▶ Exercise instructions: Going through the material below, please gather all lines with the word "enoyl" in them.

[Start of section]

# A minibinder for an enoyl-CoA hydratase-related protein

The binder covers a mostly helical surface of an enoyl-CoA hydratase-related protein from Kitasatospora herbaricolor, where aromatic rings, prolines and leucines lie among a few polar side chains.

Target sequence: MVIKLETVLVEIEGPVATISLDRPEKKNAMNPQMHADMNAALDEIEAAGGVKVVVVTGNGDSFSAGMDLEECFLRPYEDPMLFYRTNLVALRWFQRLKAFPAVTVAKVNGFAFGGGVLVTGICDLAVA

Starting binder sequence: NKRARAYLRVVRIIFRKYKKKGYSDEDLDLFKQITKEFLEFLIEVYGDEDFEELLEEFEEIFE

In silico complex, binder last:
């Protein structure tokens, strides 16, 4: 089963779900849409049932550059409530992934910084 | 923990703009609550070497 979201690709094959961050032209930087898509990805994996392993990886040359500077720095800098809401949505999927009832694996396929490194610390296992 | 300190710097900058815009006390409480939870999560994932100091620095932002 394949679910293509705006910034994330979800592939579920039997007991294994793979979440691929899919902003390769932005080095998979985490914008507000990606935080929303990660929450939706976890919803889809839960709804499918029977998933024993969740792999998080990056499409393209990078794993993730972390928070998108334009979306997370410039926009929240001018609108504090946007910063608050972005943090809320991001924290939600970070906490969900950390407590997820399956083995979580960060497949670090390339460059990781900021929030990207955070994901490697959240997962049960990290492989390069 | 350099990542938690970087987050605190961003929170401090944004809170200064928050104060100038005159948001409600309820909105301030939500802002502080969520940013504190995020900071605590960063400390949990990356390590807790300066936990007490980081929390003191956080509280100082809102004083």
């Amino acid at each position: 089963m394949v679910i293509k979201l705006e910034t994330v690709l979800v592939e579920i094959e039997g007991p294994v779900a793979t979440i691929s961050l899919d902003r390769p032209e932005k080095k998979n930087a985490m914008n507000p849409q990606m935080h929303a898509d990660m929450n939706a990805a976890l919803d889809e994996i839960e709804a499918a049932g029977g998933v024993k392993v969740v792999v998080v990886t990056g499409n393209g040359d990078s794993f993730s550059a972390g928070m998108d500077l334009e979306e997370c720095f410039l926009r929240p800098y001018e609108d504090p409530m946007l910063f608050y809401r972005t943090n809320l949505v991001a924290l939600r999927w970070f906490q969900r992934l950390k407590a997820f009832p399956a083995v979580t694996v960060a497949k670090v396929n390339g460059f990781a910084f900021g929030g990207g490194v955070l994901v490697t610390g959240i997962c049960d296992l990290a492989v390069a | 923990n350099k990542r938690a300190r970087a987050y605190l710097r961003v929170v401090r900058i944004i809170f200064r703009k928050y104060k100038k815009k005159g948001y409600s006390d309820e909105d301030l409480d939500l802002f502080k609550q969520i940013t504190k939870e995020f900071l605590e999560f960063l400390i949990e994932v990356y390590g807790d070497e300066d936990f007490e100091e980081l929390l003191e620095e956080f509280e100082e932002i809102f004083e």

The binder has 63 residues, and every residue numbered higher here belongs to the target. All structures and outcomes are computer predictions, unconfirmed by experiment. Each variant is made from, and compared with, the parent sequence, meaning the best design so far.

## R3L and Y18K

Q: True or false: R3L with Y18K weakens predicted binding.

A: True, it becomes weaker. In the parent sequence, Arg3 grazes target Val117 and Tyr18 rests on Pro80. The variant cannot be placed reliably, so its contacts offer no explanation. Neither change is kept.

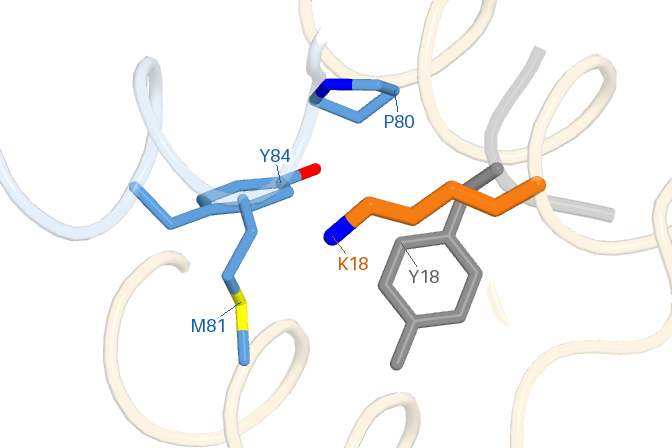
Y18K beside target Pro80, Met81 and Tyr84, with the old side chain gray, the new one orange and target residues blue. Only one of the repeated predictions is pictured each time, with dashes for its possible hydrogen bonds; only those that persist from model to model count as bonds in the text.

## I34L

[End of section]

▶ Finished exercise:
# A minibinder for an enoyl-CoA hydratase-related protein
The binder covers a mostly helical surface of an enoyl-CoA hydratase-related protein from Kitasatospora herbaricolor, where aromatic rings, prolines and leucines lie among a few polar side chains.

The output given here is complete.